Newbie Looking for Some Support With Binging/Accountability

  • Hey everyone,

    I'm no stranger to dieting unfortunately. Throughout high school I stayed around 180 lbs, and finally lost it all (got down to 135) after graduation. I was able to maintain that for most of my 20s until I met my significant other. Too many date nights at country restaurants combined with less worry about my looks got my weight up to around 220-230 at it's highest. I've yo-yo'd for the last 5 years or so anywhere between 175-220, always ending up back at the high end.

    We are expecting our first child soon, and I wanted to get in better shape for him.
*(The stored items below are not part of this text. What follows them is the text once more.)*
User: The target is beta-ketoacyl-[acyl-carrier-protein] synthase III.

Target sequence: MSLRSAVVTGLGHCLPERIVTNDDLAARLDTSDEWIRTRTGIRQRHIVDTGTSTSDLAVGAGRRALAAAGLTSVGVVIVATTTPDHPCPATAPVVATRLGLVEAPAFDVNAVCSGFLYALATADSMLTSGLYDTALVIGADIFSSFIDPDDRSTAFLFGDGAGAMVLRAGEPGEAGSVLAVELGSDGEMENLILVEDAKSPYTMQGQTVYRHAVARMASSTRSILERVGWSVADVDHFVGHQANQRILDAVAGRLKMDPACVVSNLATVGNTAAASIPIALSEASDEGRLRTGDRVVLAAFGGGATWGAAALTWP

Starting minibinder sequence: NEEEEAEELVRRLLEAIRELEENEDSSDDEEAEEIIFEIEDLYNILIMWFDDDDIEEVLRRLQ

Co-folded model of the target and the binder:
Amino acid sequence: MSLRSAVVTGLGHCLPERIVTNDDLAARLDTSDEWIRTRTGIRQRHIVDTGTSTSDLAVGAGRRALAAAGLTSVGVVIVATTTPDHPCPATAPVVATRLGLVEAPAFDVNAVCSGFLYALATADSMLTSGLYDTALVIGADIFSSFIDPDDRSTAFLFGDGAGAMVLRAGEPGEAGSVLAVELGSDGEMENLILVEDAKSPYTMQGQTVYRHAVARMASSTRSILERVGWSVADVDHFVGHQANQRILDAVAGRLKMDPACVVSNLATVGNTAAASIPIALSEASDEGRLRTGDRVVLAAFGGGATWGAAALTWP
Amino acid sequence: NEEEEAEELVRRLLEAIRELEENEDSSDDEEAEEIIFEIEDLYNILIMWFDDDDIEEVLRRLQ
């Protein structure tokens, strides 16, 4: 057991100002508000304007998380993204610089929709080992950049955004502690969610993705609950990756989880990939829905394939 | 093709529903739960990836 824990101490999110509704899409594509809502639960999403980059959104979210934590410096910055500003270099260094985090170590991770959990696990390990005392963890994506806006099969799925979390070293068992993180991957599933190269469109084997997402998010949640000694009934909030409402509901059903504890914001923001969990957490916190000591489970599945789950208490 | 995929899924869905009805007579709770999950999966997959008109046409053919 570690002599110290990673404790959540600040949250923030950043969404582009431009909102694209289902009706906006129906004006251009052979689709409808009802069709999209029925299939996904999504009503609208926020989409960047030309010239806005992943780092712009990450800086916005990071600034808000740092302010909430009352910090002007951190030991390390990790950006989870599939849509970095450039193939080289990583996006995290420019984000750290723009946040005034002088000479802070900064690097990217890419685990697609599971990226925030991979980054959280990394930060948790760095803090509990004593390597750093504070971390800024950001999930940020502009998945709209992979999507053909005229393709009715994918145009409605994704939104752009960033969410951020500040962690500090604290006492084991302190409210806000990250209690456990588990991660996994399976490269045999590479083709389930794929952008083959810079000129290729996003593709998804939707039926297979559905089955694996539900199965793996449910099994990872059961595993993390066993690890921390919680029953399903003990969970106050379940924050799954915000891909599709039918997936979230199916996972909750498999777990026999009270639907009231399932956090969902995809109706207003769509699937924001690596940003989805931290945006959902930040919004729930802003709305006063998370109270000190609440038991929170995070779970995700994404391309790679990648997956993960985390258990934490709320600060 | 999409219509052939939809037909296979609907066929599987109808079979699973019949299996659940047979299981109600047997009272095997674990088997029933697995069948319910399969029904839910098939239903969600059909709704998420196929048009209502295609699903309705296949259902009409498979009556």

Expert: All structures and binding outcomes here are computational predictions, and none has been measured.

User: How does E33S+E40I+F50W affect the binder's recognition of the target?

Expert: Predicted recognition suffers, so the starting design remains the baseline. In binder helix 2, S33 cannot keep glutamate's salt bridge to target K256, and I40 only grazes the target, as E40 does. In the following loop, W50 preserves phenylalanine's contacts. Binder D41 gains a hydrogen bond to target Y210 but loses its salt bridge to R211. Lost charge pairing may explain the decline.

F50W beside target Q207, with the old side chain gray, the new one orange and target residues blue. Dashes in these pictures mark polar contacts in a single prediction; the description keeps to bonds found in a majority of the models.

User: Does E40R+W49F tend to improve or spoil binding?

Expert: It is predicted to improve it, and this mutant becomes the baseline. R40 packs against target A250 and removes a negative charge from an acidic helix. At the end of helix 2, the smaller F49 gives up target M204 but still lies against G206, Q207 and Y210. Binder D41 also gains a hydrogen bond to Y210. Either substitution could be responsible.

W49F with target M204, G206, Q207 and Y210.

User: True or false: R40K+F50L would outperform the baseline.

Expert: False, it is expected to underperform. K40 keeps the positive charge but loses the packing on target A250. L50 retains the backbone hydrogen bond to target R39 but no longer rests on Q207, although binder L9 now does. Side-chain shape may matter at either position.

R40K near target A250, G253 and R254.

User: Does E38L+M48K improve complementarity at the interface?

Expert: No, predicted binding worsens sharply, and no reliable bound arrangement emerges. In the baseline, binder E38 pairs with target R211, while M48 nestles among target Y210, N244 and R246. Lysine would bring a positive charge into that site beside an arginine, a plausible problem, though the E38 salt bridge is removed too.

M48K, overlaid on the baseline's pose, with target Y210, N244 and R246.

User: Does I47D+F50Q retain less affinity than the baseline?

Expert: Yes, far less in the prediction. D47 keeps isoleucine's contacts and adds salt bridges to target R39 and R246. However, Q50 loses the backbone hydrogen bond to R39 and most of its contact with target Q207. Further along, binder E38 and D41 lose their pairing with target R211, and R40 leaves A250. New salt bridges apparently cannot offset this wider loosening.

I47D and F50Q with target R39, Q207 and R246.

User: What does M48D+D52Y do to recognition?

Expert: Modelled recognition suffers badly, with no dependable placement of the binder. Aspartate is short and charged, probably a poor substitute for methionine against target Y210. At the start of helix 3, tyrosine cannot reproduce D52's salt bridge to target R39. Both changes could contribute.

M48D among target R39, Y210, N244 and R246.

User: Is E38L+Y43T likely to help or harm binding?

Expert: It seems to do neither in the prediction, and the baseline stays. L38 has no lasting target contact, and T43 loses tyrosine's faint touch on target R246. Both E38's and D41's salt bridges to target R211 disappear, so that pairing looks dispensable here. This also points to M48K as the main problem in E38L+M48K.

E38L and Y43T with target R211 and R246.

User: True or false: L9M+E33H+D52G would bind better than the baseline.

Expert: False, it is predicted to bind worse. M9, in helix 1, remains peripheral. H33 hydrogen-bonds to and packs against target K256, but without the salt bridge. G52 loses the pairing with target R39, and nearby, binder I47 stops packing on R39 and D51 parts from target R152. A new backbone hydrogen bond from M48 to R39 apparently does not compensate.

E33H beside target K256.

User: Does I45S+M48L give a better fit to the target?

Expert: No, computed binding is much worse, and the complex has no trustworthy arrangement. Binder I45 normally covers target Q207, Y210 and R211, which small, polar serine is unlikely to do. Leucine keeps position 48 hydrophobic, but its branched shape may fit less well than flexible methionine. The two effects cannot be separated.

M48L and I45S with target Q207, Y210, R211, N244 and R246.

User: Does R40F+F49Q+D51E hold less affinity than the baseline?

I don't want to be an out of shape parent who can't keep up, and he deserves to live a healthy life with healthy role models.

    That was really inspirational to me, so during COVID I buckled down with 4-5 days of exercise and calorie counting, and lost about 20 lbs.
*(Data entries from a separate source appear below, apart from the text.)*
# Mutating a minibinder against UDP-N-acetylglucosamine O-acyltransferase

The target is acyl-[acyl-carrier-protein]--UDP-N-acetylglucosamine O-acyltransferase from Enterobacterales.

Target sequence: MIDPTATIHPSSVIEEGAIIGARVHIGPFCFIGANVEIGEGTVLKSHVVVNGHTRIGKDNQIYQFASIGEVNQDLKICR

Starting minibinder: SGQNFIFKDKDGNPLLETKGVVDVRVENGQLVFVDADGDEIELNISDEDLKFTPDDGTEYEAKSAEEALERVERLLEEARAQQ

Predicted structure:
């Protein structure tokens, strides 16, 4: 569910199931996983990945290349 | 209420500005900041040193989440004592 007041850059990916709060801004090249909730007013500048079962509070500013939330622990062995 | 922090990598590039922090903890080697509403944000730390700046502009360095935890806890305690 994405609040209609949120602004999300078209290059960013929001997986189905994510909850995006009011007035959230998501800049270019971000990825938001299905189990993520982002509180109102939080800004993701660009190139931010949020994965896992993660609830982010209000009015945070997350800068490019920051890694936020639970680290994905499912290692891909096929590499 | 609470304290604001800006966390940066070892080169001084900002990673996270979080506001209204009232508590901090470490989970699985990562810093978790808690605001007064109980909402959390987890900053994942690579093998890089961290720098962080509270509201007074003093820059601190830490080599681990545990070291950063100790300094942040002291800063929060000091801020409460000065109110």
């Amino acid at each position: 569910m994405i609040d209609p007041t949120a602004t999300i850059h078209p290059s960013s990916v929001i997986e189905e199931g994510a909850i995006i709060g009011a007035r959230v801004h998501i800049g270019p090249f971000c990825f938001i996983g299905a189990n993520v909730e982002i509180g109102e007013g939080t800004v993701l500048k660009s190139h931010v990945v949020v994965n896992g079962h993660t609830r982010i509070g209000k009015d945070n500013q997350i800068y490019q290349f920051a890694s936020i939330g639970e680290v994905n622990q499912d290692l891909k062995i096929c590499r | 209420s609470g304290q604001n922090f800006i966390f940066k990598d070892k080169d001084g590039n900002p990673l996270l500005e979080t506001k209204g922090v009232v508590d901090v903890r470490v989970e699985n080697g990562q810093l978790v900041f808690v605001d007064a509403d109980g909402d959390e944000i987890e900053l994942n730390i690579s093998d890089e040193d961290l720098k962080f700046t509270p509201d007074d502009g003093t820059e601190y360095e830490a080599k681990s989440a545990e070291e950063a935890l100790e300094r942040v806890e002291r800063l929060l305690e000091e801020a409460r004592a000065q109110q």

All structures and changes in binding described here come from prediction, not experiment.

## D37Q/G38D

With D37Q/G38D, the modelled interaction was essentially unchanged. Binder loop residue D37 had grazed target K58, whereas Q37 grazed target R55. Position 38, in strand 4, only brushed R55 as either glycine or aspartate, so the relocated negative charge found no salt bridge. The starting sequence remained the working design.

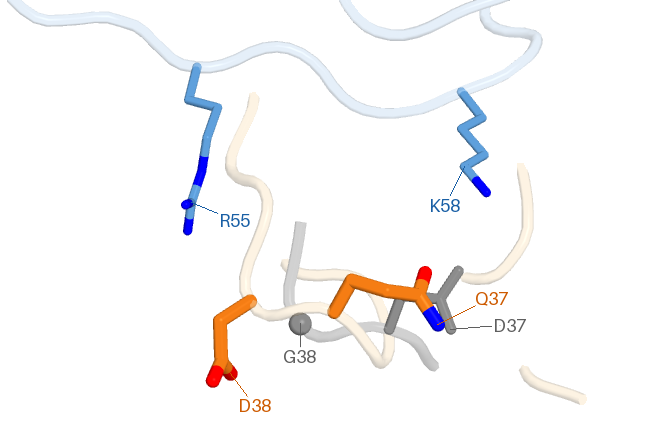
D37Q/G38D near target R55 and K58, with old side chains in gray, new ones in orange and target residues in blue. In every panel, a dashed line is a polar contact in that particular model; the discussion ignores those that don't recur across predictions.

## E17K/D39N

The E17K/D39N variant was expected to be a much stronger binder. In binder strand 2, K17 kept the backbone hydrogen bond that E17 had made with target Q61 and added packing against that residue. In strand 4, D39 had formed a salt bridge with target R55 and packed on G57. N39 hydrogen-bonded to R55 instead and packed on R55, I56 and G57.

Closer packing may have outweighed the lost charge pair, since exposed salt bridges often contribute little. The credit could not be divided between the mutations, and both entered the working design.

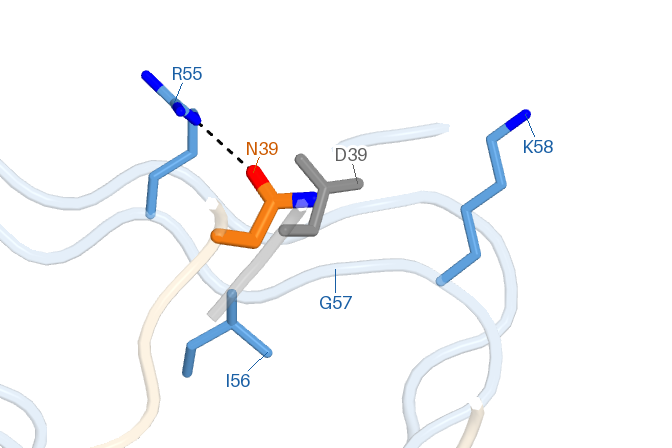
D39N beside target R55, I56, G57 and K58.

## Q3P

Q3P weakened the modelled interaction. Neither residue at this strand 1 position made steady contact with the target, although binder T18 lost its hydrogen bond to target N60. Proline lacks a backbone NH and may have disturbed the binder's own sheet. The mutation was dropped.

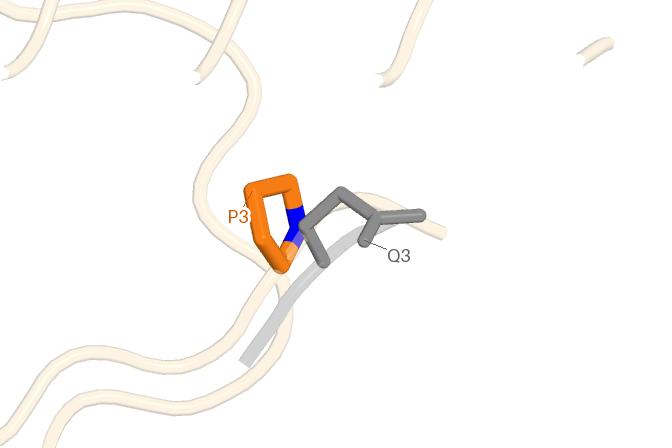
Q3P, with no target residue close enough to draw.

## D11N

    The problem is now I've began to repeat my same old pattern. We took a trip to visit family and I took a break from calorie counting since I wasn't in control of my foods. I had a lot of anxiety about that, and talked with my SO about my fears that I would fall off the wagon. I promised myself I'd make smarter choices, and even brought a sandbag to workout with.

    Well, the first morning I did work out, but that was about it. I ate poorly, but not terribly. Now that we are back home I've been binging. I will food prep for the week, log calories in the morning of what I plan to eat. I generally do well for breakfast and lunch, but by the afternoon I tend to go off the rails.
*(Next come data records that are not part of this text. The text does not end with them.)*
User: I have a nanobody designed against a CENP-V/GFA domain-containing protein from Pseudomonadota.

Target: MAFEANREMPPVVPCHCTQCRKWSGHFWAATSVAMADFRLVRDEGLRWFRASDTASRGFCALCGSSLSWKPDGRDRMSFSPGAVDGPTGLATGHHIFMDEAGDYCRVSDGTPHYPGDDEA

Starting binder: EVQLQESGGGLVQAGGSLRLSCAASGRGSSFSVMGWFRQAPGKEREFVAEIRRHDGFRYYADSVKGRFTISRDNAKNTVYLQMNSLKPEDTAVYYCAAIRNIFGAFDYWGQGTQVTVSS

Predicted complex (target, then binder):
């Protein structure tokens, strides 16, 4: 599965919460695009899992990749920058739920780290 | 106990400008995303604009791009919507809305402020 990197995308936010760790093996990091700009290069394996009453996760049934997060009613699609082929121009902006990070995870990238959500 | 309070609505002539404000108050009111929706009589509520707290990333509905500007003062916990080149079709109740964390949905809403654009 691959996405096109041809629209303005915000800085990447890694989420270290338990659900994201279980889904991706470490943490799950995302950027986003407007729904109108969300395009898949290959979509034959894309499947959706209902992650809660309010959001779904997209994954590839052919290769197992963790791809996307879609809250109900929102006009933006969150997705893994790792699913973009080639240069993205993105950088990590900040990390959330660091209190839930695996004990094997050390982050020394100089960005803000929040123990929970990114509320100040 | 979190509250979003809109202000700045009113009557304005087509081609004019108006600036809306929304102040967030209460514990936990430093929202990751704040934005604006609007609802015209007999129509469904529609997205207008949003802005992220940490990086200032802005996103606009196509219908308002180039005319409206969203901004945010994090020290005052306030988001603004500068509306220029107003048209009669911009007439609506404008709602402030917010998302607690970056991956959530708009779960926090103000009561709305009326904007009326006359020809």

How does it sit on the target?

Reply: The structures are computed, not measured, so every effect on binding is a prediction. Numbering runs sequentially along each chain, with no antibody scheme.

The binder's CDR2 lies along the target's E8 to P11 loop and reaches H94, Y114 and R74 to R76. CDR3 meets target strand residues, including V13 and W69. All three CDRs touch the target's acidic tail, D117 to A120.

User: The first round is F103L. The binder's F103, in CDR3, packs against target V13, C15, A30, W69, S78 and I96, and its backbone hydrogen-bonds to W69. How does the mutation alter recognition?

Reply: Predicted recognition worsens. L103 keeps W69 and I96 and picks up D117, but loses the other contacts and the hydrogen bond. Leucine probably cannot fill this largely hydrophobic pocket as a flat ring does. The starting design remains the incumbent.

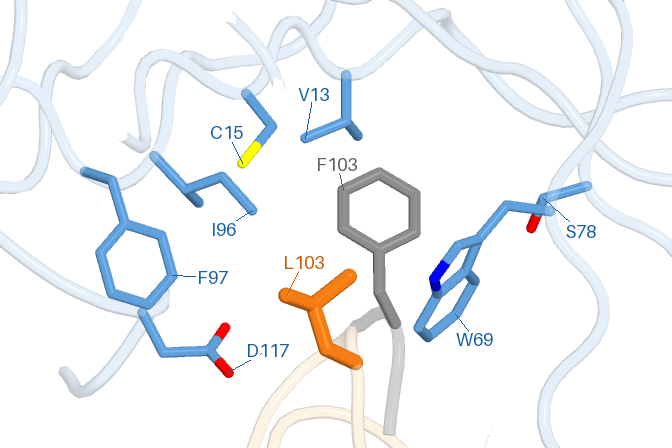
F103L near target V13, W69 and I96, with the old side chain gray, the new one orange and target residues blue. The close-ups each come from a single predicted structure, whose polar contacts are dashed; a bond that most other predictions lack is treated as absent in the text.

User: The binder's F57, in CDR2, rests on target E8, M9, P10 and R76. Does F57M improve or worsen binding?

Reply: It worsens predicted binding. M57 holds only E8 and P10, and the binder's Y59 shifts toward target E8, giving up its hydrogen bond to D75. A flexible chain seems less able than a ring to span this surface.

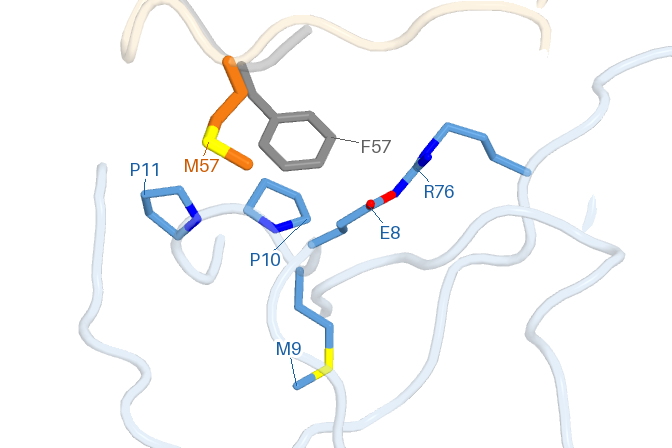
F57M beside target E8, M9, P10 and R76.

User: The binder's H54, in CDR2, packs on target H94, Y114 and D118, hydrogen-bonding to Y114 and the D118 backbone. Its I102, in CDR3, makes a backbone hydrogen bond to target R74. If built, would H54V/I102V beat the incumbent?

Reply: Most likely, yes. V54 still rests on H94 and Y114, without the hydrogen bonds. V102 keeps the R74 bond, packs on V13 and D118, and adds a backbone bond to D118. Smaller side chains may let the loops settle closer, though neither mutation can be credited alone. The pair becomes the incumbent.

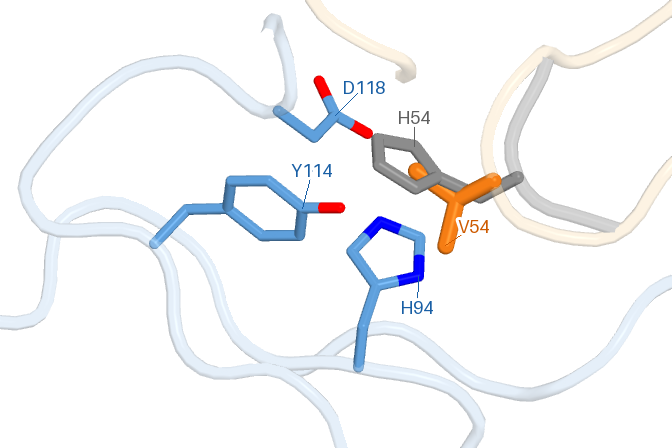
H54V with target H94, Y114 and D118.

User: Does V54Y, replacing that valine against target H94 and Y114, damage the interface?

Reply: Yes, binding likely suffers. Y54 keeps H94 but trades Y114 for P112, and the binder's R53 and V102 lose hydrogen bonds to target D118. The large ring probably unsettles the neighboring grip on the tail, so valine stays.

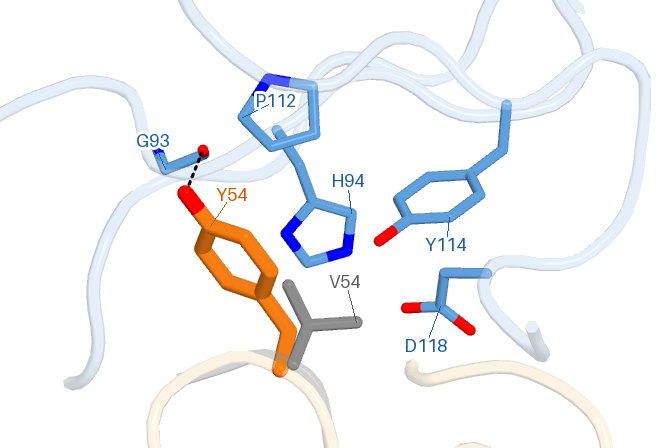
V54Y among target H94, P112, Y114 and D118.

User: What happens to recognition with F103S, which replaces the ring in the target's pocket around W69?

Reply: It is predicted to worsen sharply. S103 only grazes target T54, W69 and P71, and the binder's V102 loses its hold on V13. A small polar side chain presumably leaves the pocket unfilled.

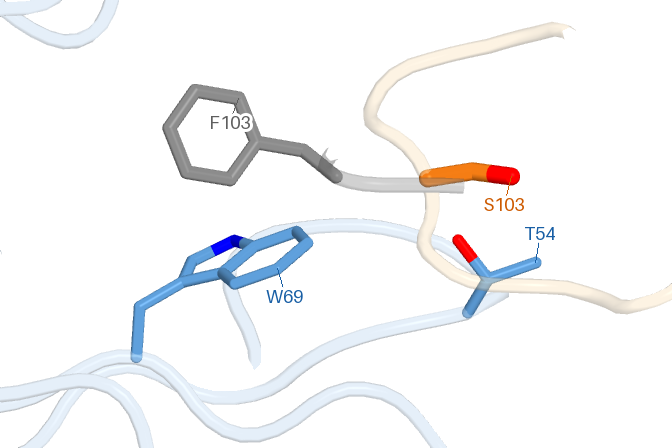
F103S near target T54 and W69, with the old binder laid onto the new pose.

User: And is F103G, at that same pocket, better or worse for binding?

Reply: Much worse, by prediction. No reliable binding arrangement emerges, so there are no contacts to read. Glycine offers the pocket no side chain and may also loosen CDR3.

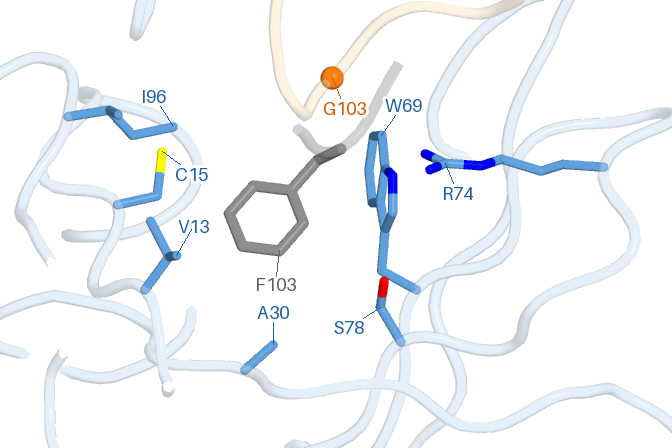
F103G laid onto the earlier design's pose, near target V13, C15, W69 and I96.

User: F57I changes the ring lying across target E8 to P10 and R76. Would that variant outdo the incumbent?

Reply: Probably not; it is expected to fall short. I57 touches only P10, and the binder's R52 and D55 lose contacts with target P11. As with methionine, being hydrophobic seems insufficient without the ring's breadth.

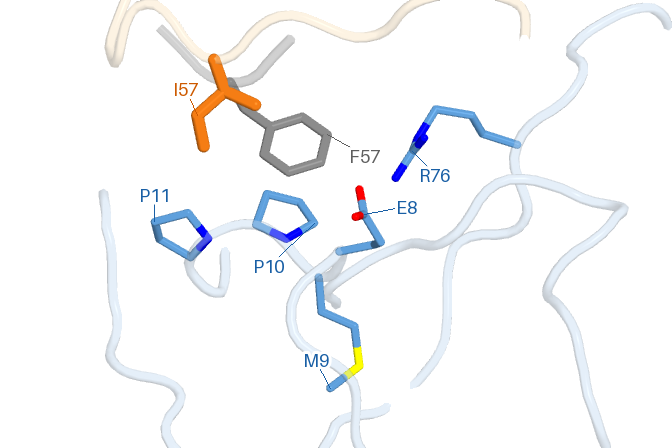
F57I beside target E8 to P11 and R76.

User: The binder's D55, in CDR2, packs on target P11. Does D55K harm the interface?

    I'm just really frustrated with myself, and am struggling to get this back in check again. I still have a ways to go, and I hate that I'm backsliding now. I think maybe now that we are getting closer to a due date I'm letting some level of stress get the better of me. I'm not sure where to go from here in terms of support resources. I just want to get my heart back in the game and I'm struggling.
  • Hi
    I feel your pain; I can also binge and regret- but I genuinely believe that a shame cycle will just make things worse so I've been trying to stay positive. We can keep in touch if you like? Maybe share meal plans?